WORK REQUEST
Report, as a bare number, how many lines of the material below contain the word "contacts".

DATASET EXCERPTS

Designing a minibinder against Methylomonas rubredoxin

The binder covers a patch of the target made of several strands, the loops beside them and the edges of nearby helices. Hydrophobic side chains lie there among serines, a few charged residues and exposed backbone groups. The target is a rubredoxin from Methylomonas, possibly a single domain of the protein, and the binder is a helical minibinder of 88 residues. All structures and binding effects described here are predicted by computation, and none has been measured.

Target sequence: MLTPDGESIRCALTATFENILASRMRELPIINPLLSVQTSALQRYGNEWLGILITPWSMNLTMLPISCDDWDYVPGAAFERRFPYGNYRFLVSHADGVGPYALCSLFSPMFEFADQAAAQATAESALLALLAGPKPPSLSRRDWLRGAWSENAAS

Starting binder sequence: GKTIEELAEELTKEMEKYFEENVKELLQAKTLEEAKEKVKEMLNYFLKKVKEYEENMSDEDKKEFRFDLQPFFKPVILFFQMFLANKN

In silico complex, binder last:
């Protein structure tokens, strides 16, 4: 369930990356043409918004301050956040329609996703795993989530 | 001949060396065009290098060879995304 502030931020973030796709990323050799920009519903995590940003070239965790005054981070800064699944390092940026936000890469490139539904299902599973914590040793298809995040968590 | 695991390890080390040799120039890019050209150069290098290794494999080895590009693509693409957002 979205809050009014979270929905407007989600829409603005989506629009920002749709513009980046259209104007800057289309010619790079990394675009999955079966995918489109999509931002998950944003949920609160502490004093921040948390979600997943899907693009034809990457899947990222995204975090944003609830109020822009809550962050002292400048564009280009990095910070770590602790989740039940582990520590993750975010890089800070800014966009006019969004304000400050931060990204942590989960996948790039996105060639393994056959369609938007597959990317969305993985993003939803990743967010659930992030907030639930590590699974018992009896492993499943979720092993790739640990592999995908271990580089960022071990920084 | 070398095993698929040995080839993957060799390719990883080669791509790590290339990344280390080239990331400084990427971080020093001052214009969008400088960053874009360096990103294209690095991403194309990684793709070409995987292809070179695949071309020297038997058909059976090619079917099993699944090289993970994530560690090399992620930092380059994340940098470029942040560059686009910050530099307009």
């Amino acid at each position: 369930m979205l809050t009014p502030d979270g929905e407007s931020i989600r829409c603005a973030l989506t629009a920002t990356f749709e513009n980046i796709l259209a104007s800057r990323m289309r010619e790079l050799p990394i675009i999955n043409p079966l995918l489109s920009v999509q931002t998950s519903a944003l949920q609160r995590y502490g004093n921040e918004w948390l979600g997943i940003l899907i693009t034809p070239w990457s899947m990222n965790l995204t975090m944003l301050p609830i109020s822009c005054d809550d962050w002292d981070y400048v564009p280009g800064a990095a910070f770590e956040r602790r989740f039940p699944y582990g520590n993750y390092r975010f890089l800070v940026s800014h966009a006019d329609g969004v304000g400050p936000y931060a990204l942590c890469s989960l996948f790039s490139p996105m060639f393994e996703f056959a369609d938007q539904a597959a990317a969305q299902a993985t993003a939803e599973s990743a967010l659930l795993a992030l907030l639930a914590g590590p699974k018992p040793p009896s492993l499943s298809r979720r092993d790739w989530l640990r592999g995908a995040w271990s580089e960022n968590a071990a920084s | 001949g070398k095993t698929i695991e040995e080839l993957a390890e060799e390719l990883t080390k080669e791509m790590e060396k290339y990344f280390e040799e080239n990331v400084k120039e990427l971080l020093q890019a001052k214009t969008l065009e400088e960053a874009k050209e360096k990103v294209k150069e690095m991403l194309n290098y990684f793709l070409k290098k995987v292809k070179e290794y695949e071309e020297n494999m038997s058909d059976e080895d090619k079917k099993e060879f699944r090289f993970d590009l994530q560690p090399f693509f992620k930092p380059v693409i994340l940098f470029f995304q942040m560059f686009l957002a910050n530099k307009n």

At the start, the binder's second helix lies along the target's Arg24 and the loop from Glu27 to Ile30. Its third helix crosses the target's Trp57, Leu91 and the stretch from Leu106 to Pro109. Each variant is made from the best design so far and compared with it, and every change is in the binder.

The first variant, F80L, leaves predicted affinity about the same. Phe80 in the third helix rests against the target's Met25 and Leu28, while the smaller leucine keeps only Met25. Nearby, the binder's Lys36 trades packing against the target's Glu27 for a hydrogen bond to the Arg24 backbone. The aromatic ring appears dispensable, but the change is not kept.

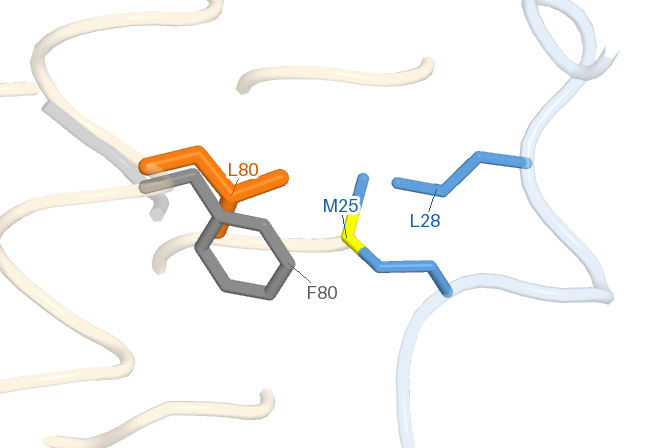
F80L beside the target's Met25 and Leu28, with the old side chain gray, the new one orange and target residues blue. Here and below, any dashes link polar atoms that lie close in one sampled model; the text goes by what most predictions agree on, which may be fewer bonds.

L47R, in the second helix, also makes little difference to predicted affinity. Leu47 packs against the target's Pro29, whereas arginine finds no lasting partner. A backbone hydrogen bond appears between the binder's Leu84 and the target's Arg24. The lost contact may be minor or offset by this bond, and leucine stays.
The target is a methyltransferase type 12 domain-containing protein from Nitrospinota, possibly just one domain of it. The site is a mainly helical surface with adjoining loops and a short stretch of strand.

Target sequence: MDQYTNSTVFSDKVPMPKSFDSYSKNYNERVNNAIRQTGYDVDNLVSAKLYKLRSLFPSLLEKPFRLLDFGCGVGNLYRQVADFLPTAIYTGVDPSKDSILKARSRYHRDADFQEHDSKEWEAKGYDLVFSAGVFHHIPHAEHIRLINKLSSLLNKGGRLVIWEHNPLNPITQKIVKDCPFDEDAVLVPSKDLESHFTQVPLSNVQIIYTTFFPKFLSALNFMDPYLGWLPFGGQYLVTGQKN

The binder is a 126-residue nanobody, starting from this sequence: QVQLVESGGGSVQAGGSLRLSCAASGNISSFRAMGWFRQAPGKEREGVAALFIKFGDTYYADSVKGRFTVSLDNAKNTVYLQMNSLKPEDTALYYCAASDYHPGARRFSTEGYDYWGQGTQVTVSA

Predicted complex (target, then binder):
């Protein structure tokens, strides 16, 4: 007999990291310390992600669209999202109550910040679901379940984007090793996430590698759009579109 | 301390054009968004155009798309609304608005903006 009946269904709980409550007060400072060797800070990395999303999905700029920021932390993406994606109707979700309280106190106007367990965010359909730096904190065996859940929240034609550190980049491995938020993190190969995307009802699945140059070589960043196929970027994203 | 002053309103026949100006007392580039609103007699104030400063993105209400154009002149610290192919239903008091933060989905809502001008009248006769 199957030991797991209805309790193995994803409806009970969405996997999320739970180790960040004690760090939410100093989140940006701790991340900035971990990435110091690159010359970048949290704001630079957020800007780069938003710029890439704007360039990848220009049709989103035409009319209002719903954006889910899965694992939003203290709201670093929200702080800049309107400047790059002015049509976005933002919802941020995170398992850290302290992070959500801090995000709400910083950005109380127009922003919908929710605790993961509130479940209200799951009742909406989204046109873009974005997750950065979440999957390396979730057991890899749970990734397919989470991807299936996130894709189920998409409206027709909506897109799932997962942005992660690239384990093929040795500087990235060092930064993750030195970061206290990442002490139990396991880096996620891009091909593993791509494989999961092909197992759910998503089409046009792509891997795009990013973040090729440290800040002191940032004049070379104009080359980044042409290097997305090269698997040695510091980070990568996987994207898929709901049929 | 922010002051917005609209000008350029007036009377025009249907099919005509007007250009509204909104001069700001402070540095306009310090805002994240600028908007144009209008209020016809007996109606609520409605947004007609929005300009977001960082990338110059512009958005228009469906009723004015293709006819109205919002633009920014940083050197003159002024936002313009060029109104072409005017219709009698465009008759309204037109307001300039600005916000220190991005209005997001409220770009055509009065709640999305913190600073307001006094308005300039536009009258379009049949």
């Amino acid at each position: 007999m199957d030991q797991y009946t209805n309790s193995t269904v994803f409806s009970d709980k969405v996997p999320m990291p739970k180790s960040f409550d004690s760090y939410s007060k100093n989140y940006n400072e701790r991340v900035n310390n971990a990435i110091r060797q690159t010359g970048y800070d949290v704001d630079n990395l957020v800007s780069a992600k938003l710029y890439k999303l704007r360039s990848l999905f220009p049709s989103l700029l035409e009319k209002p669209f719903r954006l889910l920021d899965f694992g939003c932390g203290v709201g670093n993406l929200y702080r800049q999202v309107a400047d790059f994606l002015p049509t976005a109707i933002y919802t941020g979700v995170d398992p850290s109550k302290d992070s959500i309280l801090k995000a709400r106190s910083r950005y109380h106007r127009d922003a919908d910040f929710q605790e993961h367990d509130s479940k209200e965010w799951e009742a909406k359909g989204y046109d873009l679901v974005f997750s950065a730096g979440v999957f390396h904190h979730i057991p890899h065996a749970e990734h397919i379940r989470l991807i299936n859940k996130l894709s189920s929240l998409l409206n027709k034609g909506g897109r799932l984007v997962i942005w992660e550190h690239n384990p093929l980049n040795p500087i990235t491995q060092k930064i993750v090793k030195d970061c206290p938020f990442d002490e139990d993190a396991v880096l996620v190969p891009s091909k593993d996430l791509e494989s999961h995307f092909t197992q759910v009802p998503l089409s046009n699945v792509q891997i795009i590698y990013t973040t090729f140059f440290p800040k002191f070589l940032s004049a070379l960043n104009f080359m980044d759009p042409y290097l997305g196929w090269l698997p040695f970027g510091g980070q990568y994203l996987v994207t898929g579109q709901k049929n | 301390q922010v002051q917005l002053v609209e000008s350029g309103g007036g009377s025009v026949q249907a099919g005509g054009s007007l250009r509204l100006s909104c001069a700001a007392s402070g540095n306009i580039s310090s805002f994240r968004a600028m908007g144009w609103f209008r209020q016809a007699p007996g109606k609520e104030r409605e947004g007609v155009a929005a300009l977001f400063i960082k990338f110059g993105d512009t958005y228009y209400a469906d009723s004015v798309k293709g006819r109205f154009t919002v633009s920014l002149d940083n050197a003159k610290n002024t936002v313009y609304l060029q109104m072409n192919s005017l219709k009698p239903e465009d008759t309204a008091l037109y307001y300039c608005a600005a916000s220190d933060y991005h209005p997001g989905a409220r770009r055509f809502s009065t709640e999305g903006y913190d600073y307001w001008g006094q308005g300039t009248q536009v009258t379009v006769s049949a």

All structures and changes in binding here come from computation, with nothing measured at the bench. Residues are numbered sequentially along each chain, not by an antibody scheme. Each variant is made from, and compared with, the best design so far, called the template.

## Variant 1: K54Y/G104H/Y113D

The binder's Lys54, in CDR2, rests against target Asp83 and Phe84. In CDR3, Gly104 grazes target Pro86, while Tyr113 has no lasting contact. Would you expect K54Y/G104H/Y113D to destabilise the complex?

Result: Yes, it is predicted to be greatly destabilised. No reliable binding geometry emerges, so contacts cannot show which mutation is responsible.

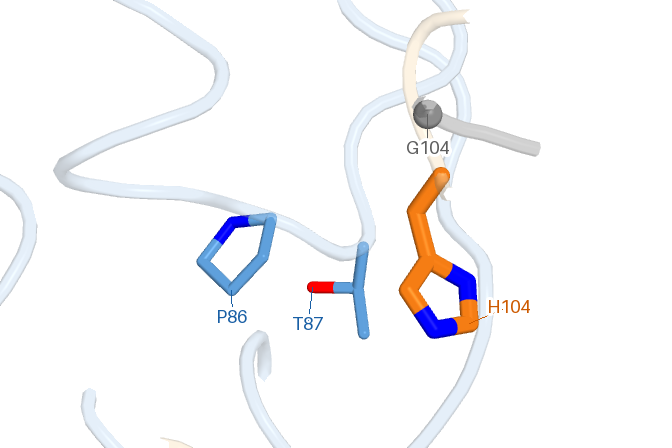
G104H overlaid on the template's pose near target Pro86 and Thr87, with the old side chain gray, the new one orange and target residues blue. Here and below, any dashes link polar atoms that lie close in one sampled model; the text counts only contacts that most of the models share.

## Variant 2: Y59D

EXERCISE SOLUTION
2